The next step may be letting the NSA conduct deep-packet monitoring of private networks. It's undeniable that Congress and the public probably wouldn't be comfortable knowing that the NSA has its hardware at the gateways to the Internet. And yet there may be no other workable way to detect and defeat major attacks. Thanks to powerful technology lobbies, Congress is debating a bill that would give the private sector the tools to defend itself, and it has been slowly peeling back the degree of necessary government intervention. As it stands, DHS lacks the resources to secure the dot-com top-level domain even if it wanted to. It competes for engineering minds with the NSA and with private industry; the former has more cachet and the latter has better pay.

Some private-sector companies are good corporate citizens and spend money and time to secure their networks. But many don't. It's costly, both in terms of buying the protection systems necessary to make sure critical systems don't fail and also in terms of the interaction between the average employee and the software. Security and efficiency diverge, at least in the short run.

If the NSA were simply to share with the private sector en masse the signatures its intelligence collection obtains about potential cyber-attacks, cybersecurity could measurably improve in the near term. But outside the companies who regularly do business with the intelligence community and the military, few firms have people with the clearances required by the NSA to distribute threat information. (Under the new initiative, the NSA's intelligence will be filtered through the FBI and DHS.)

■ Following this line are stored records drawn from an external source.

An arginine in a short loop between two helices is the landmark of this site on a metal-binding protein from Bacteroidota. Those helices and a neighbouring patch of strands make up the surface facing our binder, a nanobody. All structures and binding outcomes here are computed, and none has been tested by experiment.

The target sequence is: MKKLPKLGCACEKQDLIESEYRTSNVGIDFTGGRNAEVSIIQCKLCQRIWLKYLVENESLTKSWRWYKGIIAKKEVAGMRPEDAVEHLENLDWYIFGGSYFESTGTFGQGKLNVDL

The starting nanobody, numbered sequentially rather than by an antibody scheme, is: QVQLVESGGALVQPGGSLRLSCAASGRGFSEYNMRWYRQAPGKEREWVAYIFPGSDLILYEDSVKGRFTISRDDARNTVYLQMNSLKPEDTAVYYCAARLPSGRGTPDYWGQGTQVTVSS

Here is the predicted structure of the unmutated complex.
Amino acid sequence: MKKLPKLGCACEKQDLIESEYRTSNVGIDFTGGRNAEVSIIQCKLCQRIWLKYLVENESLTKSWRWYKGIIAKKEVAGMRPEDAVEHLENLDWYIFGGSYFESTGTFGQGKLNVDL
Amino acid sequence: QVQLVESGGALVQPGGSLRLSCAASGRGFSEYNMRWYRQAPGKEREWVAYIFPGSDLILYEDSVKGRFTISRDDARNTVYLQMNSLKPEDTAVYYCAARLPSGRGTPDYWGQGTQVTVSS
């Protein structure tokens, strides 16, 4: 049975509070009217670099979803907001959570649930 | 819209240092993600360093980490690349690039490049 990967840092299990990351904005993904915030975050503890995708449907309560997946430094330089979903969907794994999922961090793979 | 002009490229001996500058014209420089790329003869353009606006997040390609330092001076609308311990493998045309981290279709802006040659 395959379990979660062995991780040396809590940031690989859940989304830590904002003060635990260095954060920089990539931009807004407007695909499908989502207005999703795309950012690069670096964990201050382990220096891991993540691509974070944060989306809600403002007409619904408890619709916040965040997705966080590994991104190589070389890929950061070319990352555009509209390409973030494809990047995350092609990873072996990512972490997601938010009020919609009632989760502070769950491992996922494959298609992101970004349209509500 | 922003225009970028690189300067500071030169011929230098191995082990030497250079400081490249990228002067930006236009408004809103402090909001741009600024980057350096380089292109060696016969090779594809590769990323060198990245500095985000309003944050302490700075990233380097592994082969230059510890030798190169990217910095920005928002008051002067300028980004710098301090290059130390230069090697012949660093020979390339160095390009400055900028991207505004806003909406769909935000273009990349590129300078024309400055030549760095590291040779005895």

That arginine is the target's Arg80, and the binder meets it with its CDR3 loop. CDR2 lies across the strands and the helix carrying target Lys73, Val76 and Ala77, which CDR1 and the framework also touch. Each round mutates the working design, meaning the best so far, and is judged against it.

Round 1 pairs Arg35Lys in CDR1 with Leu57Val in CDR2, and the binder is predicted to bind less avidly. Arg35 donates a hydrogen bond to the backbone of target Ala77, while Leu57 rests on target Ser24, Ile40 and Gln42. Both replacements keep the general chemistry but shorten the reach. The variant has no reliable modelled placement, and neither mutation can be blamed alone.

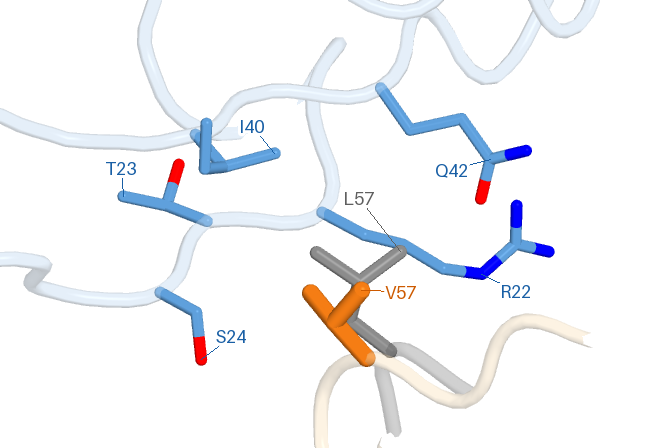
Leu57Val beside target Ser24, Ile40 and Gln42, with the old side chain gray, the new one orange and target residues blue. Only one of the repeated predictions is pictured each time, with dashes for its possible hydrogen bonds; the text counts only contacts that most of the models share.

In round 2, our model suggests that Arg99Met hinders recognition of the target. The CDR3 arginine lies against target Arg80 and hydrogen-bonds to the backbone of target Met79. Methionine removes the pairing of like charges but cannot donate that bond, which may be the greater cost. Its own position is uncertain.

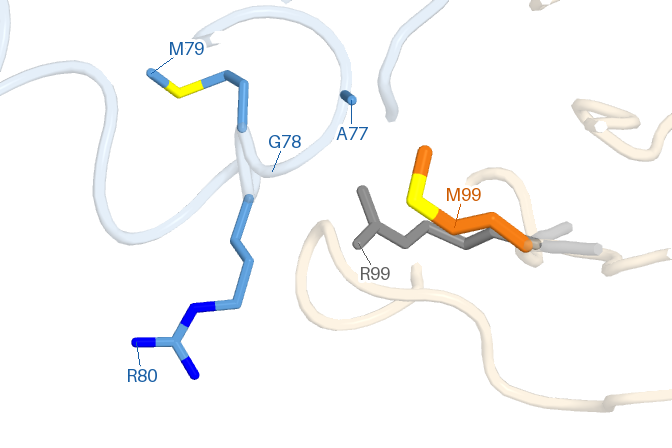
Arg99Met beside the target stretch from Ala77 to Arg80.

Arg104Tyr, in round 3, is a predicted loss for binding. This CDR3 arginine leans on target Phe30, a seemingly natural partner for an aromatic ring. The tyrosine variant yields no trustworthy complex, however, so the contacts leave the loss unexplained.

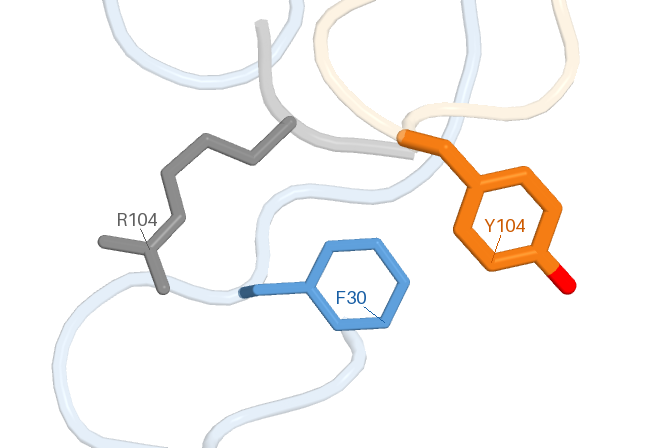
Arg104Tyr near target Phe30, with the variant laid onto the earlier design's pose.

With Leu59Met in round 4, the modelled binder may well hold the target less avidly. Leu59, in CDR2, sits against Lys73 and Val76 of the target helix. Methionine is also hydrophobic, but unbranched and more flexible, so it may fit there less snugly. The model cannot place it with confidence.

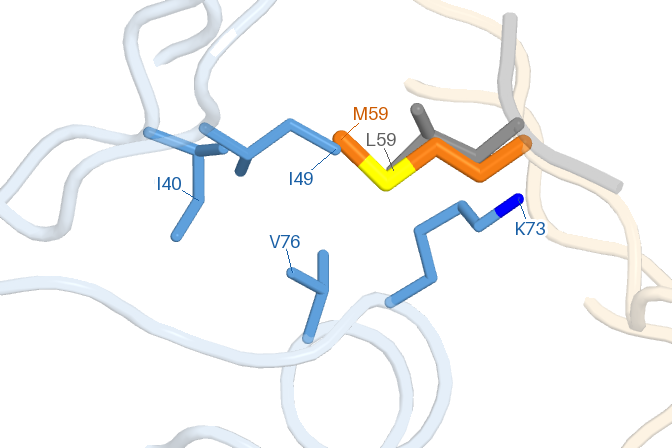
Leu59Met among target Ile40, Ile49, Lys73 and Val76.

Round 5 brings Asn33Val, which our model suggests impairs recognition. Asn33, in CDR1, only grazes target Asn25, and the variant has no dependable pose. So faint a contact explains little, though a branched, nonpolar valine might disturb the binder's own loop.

Also, because the NSA's reputation has been tarnished by its participation in warrantless surveillance, and because telecoms are wary of cooperating with the NSA beyond the scope of the law, companies are afraid to even admit that they've asked the agency for technical advice. As a senior executive at Google -- which asked the NSA to help contain an outbreak of Chinese network exploitation in 2008 -- admitted to me, "People don't really trust the NSA, and it will raise suspicions that we're letting them look at their search data, and other things. It's not in our interest."

But it was in their interest to work with the agency -- and in the months ahead the NSA is betting that will be true of many others.